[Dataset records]
......
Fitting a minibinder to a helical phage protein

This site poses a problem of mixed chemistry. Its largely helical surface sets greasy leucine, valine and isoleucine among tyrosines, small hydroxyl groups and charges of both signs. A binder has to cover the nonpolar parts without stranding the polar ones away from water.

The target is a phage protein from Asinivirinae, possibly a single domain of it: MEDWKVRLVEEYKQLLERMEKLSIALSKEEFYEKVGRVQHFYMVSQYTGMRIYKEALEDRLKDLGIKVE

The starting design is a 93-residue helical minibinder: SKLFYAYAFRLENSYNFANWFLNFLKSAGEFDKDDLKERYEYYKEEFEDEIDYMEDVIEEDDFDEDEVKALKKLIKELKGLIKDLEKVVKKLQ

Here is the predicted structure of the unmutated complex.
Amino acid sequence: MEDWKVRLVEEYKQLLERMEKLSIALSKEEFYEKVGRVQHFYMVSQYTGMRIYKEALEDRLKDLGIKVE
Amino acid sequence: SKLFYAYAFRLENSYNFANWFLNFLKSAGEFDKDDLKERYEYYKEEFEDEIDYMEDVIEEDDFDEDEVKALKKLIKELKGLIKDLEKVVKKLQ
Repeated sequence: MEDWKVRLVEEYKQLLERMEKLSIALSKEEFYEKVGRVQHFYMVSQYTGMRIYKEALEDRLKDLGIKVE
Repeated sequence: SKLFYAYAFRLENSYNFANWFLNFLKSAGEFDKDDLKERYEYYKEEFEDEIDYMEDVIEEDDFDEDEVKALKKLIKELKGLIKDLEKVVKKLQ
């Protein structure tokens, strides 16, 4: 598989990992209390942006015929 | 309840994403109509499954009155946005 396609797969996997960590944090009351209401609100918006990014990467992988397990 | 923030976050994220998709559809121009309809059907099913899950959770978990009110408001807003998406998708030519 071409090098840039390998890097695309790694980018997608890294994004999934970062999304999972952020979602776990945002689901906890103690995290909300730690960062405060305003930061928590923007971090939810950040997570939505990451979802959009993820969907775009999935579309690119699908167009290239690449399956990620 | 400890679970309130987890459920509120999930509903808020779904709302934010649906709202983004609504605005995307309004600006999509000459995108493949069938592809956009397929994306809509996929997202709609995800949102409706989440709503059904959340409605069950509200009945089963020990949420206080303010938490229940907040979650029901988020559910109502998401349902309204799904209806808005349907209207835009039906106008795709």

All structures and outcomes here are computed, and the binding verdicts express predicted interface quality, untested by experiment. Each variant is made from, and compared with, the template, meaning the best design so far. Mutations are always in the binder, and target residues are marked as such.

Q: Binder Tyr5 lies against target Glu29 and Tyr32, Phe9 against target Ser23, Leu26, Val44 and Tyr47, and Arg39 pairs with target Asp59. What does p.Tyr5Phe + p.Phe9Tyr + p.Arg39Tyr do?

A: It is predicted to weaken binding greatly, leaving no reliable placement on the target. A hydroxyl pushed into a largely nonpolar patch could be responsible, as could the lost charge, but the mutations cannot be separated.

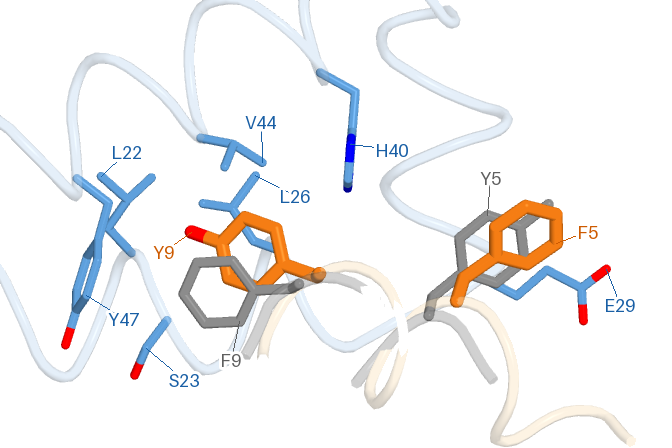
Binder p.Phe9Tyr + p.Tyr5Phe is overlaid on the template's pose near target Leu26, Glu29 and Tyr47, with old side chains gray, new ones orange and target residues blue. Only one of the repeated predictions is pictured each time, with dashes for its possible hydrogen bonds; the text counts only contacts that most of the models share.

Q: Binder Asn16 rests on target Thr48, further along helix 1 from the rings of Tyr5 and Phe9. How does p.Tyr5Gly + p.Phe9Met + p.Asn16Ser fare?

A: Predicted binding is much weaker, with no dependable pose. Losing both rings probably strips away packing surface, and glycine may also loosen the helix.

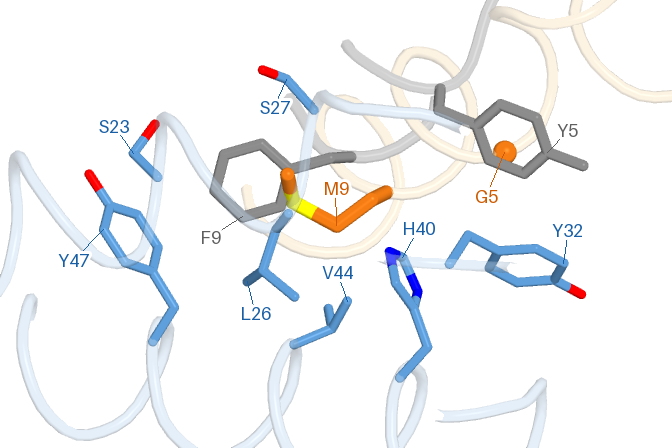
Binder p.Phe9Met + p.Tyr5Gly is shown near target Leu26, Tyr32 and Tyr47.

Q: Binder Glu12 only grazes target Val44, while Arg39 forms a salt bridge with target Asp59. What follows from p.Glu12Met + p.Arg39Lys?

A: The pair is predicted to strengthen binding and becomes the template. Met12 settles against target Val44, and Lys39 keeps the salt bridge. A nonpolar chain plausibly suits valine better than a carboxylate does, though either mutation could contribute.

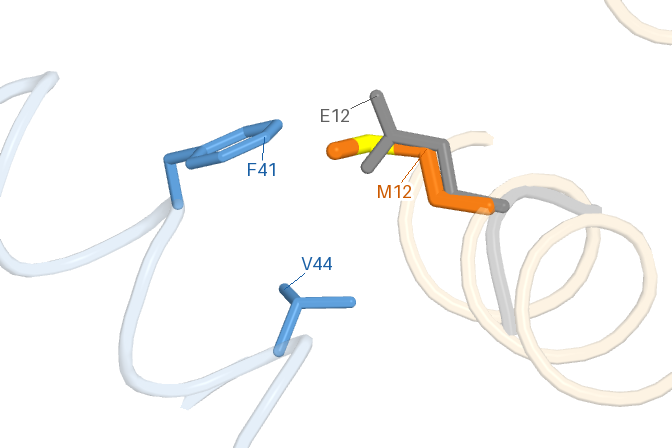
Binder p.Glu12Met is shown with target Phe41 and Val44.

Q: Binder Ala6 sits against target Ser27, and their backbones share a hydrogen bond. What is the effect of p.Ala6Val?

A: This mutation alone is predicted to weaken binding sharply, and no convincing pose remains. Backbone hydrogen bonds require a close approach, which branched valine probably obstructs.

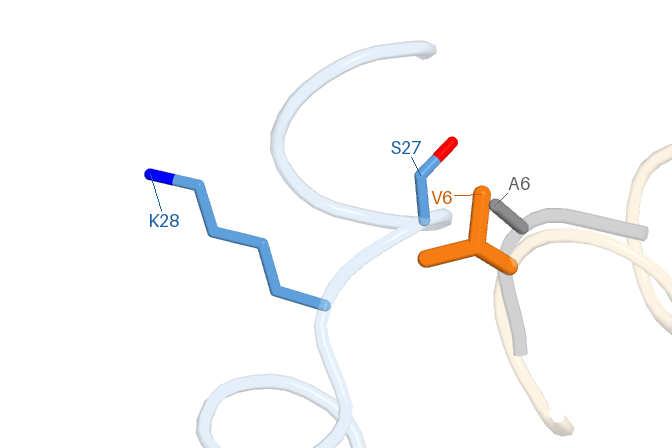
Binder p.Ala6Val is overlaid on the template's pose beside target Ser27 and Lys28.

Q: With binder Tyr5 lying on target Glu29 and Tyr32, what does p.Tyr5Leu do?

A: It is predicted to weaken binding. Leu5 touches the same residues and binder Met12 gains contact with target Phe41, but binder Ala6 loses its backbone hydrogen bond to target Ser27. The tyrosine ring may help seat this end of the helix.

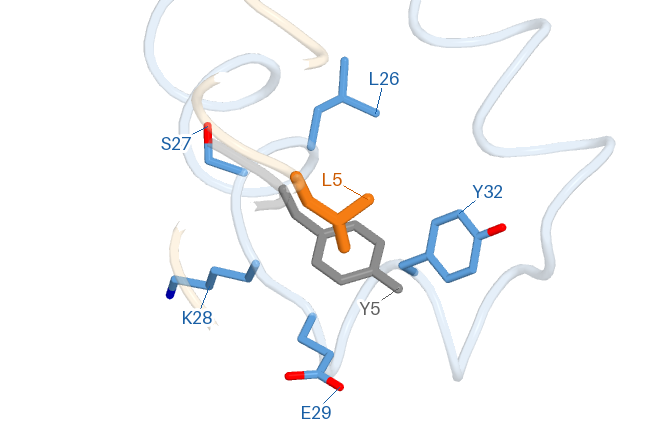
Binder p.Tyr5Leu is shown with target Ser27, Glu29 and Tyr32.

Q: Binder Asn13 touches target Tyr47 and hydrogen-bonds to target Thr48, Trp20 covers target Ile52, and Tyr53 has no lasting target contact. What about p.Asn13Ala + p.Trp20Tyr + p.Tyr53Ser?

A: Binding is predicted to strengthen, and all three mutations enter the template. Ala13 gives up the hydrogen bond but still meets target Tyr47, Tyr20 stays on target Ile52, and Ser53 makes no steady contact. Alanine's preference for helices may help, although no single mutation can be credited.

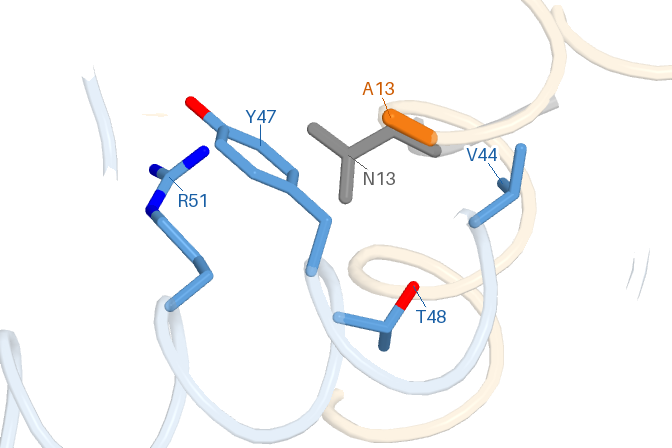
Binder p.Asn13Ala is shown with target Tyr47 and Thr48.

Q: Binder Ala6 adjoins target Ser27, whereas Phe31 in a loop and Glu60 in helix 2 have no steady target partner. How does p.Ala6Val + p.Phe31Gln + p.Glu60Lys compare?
......
From the data above, return exactly the lines from the one with "Q: Binder Ala6 sits" up to and including the one with "A: Binding is". Pictures do not go in the copy.

Response for this exercise
Q: Binder Ala6 sits against target Ser27, and their backbones share a hydrogen bond. What is the effect of p.Ala6Val?

A: This mutation alone is predicted to weaken binding sharply, and no convincing pose remains. Backbone hydrogen bonds require a close approach, which branched valine probably obstructs.

Binder p.Ala6Val is overlaid on the template's pose beside target Ser27 and Lys28.

Q: With binder Tyr5 lying on target Glu29 and Tyr32, what does p.Tyr5Leu do?

A: It is predicted to weaken binding. Leu5 touches the same residues and binder Met12 gains contact with target Phe41, but binder Ala6 loses its backbone hydrogen bond to target Ser27. The tyrosine ring may help seat this end of the helix.

Binder p.Tyr5Leu is shown with target Ser27, Glu29 and Tyr32.

Q: Binder Asn13 touches target Tyr47 and hydrogen-bonds to target Thr48, Trp20 covers target Ile52, and Tyr53 has no lasting target contact. What about p.Asn13Ala + p.Trp20Tyr + p.Tyr53Ser?

A: Binding is predicted to strengthen, and all three mutations enter the template. Ala13 gives up the hydrogen bond but still meets target Tyr47, Tyr20 stays on target Ile52, and Ser53 makes no steady contact. Alanine's preference for helices may help, although no single mutation can be credited.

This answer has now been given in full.